No, seriously, there does seem to be some sort of fatalistic unclutchness surrounding Howard nowadays, though if there’s a righty on the mound, there probably are worse alternatives. (Though he’s actually hit slightly better against lefties than righties this year, which is amusing, if not particularly significant.) The only thing left is for Howard’s SLG to dip below Ben Revere‘s, and we’re only 20-odd points away from that happening.

I just feel bad for the guy anymore.

@RyanGinnBSB: “Steve Spurrier, Phillies manager. Best and worst things to come from that?”

“Welp, I guess there’s not much you can do when your 3-4-5 hitters go a combined 1-for-15.”

“How’s Dom Brown doing? Welp, he’s been pretty awful recently, but we’re going to keep playing him because we ain’t got anyone better coming up.”

“Welp, the good news is that since we’re missing the playoffs, I’ll be able to play 18 holes at Merion before it gets too cold.”

“No, that wasn’t me doing doughnuts in the Phanatic’s golf cart. I don’t know where y’all get this stuff.”

“Welp, since you’re asking me, I guess I’d describe Matt Williams as more of an ACC-caliber manager.”

Lightning round time!

@SFGGothamClub: “Who’ll be dealt to alleviate OF crowd?”

Marlon Byrd. He’s got the most value.

“If Byrd will Size/Revere share in CF continue?”

Byrd hasn’t played center all year. I imagine the center field situation will remain as it is.

“Will Dom’s leash shorten?”

If they deal a corner guy, I imagine Brown’s leash will get longer.

“Chance 2 OFs go?”

Non-trivial. Byrd is probably the most likely player to be traded, but someone else could be released, or a player like John Mayberry could be traded as well.

@Ut26: “Roy Halladay and Chase Utley star in a buddy film, what’s the title, basic plot, and number of Oscars won?”

Cue music.

(Chase Utley, wearing a police uniform, walks up to a tree in a public park, sees a drunken Shane Victorino sitting in the branches.)

Utley: Come on, Shane, you gotta get down. I’ve got people complaining about the noise, and besides, you’re gonna hurt yourself.

Victorino: Boo.

Utley: Boo? Fuck you.

Narrator: Chase was a small-town sheriff. 

Utley: I’m getting the feeling this town is a closed system. Like nothing ever comes or goes, it just is.

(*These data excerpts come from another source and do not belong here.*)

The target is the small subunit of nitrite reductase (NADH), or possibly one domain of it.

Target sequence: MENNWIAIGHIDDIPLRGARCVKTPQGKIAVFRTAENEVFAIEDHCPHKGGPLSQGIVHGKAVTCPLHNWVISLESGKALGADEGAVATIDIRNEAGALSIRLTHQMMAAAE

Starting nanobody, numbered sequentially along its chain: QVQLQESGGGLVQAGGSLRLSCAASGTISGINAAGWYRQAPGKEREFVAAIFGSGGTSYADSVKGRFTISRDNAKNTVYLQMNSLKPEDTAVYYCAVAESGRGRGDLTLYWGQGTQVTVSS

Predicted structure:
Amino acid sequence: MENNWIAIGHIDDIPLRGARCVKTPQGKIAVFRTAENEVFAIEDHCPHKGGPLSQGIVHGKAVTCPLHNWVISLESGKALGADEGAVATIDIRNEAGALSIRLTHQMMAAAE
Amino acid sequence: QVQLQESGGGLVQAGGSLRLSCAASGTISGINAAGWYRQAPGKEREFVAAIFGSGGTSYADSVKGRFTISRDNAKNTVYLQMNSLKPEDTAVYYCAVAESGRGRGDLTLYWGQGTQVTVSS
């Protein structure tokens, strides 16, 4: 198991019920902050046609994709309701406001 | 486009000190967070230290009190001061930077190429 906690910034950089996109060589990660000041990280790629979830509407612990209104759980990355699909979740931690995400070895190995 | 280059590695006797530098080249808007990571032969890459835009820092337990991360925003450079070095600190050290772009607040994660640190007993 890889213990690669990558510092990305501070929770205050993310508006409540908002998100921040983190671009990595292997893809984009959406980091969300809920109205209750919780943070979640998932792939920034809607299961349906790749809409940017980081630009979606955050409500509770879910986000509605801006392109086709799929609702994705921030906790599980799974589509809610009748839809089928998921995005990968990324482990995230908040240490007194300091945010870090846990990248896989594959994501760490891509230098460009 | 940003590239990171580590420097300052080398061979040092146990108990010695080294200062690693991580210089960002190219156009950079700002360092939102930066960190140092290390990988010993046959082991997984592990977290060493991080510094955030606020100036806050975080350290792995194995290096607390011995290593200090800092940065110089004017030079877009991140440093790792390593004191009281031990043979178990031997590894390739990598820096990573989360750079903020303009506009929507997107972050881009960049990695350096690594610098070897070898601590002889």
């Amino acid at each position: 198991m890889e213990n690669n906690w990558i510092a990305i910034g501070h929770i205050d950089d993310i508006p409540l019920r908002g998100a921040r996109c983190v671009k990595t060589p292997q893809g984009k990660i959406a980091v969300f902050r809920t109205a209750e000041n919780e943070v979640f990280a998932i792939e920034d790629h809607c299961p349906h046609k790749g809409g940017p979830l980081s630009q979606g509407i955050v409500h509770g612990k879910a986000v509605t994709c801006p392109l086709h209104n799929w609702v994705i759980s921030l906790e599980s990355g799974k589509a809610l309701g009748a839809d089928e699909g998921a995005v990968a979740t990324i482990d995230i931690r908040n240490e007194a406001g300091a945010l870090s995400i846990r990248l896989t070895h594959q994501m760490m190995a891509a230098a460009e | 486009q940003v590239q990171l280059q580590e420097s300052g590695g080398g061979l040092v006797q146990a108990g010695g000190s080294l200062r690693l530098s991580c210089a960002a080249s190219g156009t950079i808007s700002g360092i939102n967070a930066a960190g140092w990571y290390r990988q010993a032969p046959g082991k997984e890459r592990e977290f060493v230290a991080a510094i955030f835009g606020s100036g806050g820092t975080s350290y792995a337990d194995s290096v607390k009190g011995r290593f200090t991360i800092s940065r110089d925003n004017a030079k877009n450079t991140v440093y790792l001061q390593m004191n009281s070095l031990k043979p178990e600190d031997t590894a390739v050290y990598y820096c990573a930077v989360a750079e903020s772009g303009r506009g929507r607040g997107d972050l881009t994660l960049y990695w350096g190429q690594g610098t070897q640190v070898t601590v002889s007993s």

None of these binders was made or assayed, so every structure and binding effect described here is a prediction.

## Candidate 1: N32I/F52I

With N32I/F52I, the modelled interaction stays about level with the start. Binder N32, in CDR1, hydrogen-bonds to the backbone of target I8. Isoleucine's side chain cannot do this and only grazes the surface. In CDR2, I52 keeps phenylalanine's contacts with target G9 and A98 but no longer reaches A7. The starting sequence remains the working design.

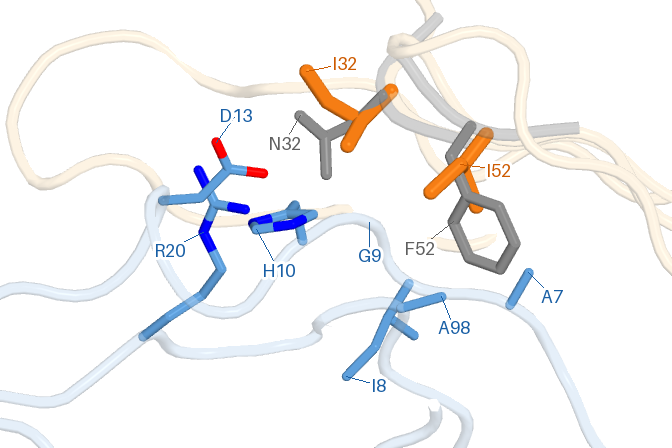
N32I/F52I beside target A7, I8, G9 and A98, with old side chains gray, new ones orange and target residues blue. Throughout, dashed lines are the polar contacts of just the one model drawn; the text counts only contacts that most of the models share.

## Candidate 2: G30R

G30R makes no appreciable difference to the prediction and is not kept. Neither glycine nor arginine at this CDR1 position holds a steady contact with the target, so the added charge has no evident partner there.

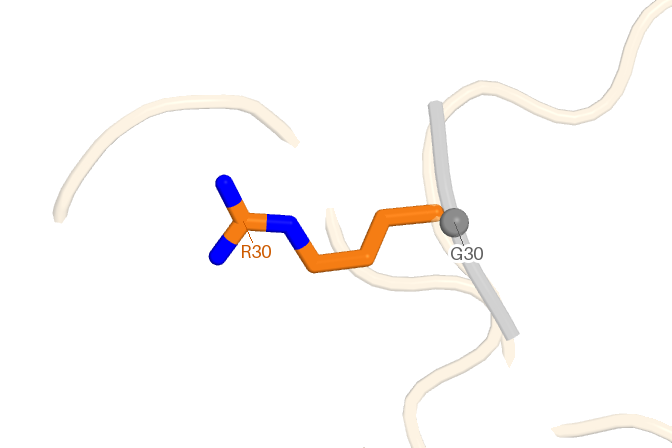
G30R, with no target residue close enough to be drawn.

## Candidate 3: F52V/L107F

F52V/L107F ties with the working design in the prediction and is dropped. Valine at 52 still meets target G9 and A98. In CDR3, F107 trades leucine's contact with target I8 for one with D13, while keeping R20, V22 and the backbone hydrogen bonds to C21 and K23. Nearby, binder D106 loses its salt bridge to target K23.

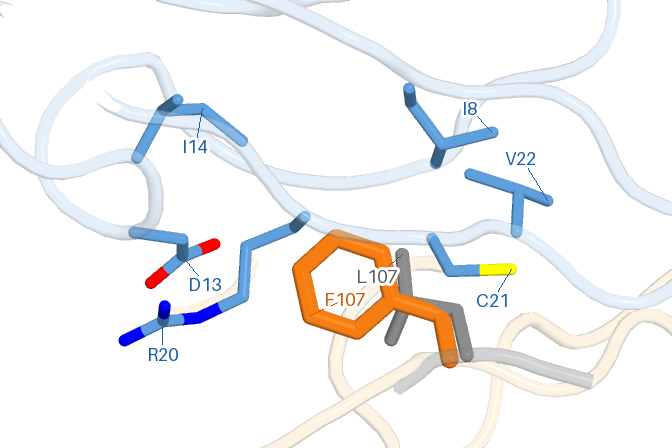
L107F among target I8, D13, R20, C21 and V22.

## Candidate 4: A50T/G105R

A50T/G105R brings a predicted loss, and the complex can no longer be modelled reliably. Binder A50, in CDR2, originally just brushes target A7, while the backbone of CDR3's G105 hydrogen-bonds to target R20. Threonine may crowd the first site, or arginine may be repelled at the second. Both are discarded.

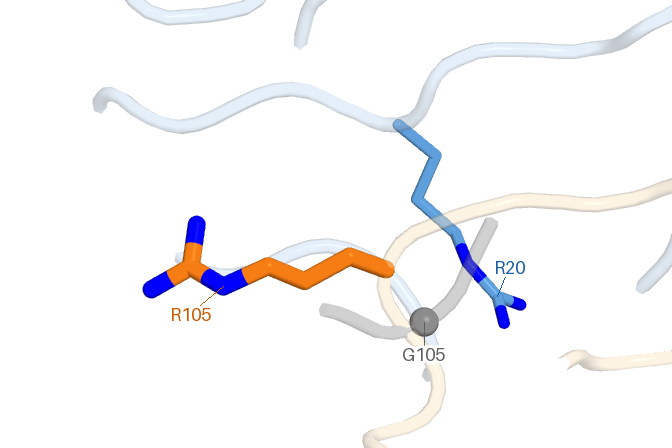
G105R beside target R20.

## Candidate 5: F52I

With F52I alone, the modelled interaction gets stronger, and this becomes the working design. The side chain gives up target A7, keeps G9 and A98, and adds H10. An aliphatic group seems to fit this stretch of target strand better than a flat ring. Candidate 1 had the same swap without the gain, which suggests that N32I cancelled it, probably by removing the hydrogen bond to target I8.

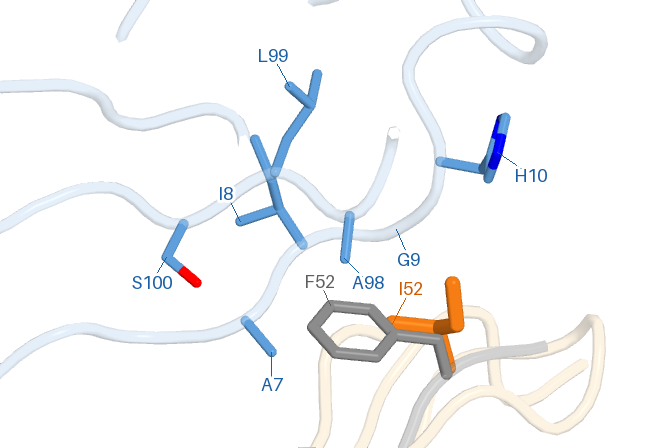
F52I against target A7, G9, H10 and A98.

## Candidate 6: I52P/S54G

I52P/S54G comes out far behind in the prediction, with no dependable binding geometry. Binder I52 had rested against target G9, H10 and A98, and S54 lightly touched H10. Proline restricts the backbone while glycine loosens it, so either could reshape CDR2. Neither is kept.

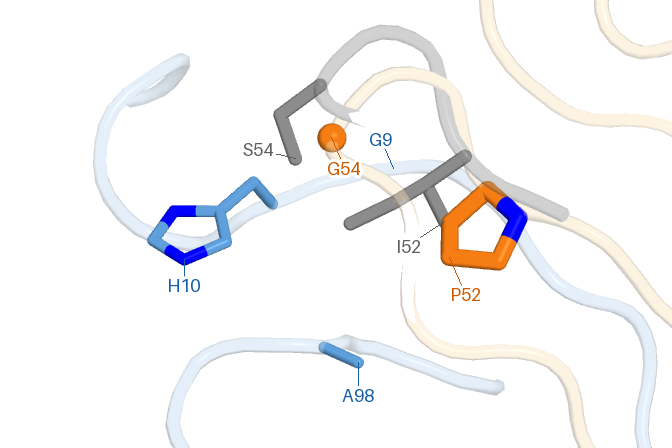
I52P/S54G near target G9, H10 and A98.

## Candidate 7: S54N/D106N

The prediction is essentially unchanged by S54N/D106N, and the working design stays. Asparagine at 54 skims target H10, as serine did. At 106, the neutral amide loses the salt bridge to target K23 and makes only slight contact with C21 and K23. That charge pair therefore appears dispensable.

Narrator: Whose world was about to get turned upside-down.

(Airplane barrel-rolls over a cornfield, then corkscrews down for a landing in a field. Utley shows up in his police car and jumps out to confront the pilot. Roy Halladay leaps out of the plane.)

Halladay: Good morning! I’m Roy Halladay, I’m the new airmail pilot.

Utley: This isn’t what I had in mind.

Halladay: I’ve seen some weird places in my time, but I’ve never actually been to a town that hasn’t changed since the 1800s.

Utley: Listen, we’re not some big city like Anchorage or anything, but we do okay for ourselves.

Halladay: When it snows here, do you guys eat each other?

Utley: What?

Halladay: You know, like in the Donner Party?

Utley: I know what the Donner Party is.

Halladay: Because I might look into a different route this winter.

Utley: Shut up.

Narrator: But sometimes, things don’t turn out like you’d expect.

(Utley is standing in front of a farmhouse. Cole Hamels, dressed as a farmer, is leaning against the porch.)

Hamels: Just happened out of the blue. My goats have never run off before.

Utley: You think someone stole them?

Hamels: I do. But how do you search the wilderness here? It’s a big wilderness.

Utley: That’s the problem. Unless…

(Halladay and Utley slo-mo-walk out to Halladay’s mail plane. Cut to cockpit in mid-flight)

Halladay: How long are we going to stay up here?

Utley: As long as we have to to find those goats.

Halladay: I was hoping you’d say that.

Narrator: And friendship blooms in unexpected places.

(Halladay and Utley, having found the goats, are at the town’s bar for a party thrown in their honor.)

Utley: What gets you up in the morning to deliver the mail?

Halladay: It’s what I’ve got to do. You’ve got to do whatever needs to be done.

Utley: I admire that about you.

Halladay: You know what I admire about you? Your grit. Your toughness. Your leadership. You keep this town together.

Utley: Yeah, but you made this town better

(Fin.)

That was the trailer for Mail Bonding, an upcoming film about Roy Halladay and Chase Utley, directed by Richard Linklater, and it will win all the Oscars.